Scientific classification
- Kingdom: Plantae
- Clade: Tracheophytes
- Clade: Angiosperms
- Clade: Eudicots
- Clade: Rosids
- Order: Fagales
- Family: Fagaceae
- Genus: Lithocarpus
- Species: L. bennettii
- Binomial name: Lithocarpus bennettii (Miq.) Rehder
- Synonyms: Cyclobalanus bennettii (Miq.) Oerst.; Pasania bennettii (Miq.) Gamble; Quercus bennettii Miq.; Quercus miqueliana Scheff.; Synaedrys bennettii (Miq.) Koidz.;

= Lithocarpus bennettii =

- Genus: Lithocarpus
- Species: bennettii
- Authority: (Miq.) Rehder
- Conservation status: LC
- Synonyms: Cyclobalanus bennettii , Pasania bennettii , Quercus bennettii , Quercus miqueliana , Synaedrys bennettii

Species of tree

Lithocarpus bennettii is a tree in the family Fagaceae. It is native to Southeast Asia.

==Description==
Lithocarpus bennettii grows as a tree up to 35 m tall with a trunk diameter of up to 80 cm. The greyish brown bark is smooth or fissured. The coriaceous leaves measure up to 12 cm long. Its dark purplish brown acorns are ovoid to conical and measure up to 2 cm long.

==Taxonomy==
Lithocarpus bennettii was initially described as Quercus bennettii by Dutch botanist Friedrich Anton Wilhelm Miquel in Flora van Nederlandsch Indie (Flora of the Dutch East Indies) in 1856. In 1919, Alfred Rehder transferred the species to the genus Lithocarpus. The type specimen was collected on Bangka Island, off Sumatra. The specific epithet honours the English botanist John Joseph Bennett.

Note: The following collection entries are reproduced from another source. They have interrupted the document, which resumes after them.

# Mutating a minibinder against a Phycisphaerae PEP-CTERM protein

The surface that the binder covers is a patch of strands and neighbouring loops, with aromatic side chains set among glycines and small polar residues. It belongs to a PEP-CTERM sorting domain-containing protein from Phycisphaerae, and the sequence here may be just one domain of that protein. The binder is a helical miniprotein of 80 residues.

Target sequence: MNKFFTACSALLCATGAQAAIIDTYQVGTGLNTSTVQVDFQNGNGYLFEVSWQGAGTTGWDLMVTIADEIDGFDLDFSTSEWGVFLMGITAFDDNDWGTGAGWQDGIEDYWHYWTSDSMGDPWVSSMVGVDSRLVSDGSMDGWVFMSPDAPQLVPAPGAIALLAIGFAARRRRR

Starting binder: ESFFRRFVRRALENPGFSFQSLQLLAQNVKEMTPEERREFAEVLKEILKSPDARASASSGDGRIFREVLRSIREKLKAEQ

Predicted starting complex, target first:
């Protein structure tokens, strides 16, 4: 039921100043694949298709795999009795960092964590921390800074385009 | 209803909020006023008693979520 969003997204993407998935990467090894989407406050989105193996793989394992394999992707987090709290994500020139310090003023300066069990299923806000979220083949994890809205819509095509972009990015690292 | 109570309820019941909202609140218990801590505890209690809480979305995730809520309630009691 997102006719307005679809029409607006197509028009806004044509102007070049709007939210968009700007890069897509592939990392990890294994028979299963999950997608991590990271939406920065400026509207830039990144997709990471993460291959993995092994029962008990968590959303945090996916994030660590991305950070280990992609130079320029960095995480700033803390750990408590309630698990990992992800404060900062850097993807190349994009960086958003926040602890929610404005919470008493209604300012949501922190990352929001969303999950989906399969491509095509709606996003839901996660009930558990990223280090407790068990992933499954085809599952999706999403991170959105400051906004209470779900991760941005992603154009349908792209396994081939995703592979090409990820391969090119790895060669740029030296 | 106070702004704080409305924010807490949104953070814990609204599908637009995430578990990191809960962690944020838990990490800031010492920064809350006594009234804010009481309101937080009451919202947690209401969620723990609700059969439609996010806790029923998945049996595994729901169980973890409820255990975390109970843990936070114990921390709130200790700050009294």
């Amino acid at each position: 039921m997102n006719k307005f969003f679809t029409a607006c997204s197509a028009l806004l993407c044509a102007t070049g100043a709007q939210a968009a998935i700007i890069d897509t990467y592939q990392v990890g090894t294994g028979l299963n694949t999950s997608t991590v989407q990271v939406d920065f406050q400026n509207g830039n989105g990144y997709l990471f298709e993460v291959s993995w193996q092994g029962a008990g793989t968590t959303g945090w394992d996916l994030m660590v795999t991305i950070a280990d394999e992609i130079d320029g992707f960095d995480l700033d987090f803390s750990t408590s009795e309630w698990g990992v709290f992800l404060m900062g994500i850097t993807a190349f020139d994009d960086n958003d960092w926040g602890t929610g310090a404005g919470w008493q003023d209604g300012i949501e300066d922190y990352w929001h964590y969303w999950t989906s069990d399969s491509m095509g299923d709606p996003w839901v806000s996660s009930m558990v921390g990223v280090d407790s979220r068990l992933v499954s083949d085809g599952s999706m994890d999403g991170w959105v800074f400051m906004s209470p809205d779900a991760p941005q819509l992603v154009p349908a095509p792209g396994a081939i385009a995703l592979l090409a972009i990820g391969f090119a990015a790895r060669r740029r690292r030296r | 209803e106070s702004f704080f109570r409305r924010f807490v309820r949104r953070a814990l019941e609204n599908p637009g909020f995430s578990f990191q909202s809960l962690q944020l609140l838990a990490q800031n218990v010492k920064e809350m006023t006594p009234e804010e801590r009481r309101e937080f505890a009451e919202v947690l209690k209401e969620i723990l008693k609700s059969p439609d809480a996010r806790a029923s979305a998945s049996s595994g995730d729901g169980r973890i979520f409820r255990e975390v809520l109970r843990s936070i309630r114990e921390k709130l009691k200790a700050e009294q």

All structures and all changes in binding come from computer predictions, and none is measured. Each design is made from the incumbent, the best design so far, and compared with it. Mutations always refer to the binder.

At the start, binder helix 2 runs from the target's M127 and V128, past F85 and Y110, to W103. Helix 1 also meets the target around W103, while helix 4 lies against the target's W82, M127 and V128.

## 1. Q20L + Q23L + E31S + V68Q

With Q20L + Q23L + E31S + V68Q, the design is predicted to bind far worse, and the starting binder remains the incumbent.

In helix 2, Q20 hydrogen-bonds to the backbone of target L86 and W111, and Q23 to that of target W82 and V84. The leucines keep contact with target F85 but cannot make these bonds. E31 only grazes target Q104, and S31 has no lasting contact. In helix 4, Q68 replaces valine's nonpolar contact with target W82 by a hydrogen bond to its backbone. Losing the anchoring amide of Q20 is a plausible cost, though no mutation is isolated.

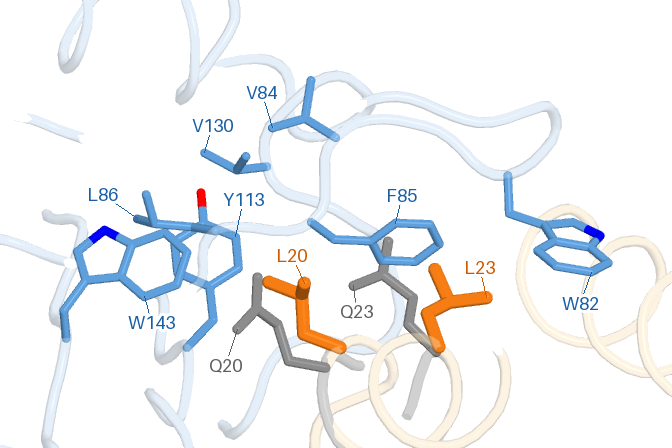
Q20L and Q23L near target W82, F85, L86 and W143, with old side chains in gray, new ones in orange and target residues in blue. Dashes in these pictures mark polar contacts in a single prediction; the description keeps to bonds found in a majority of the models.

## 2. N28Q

==Distribution and habitat==
Lithocarpus bennettii is native to Thailand, Borneo, Peninsular Malaysia, Singapore and Sumatra. Its habitat is dipterocarp and kerangas forests at 200–1200 m elevation.

==Conservation==
Lithocarpus bennettii has been assessed as least concern on the IUCN Red List. Its region has seen deforestation and conversion of land for farming and urban development. The species is sometimes harvested for local use. It is not known to be in any protected areas. The species has been assessed as critically endangered in Singapore.

==Uses==
Lithocarpus bennettii is used in construction and as a furniture material. The species is also harvested for firewood.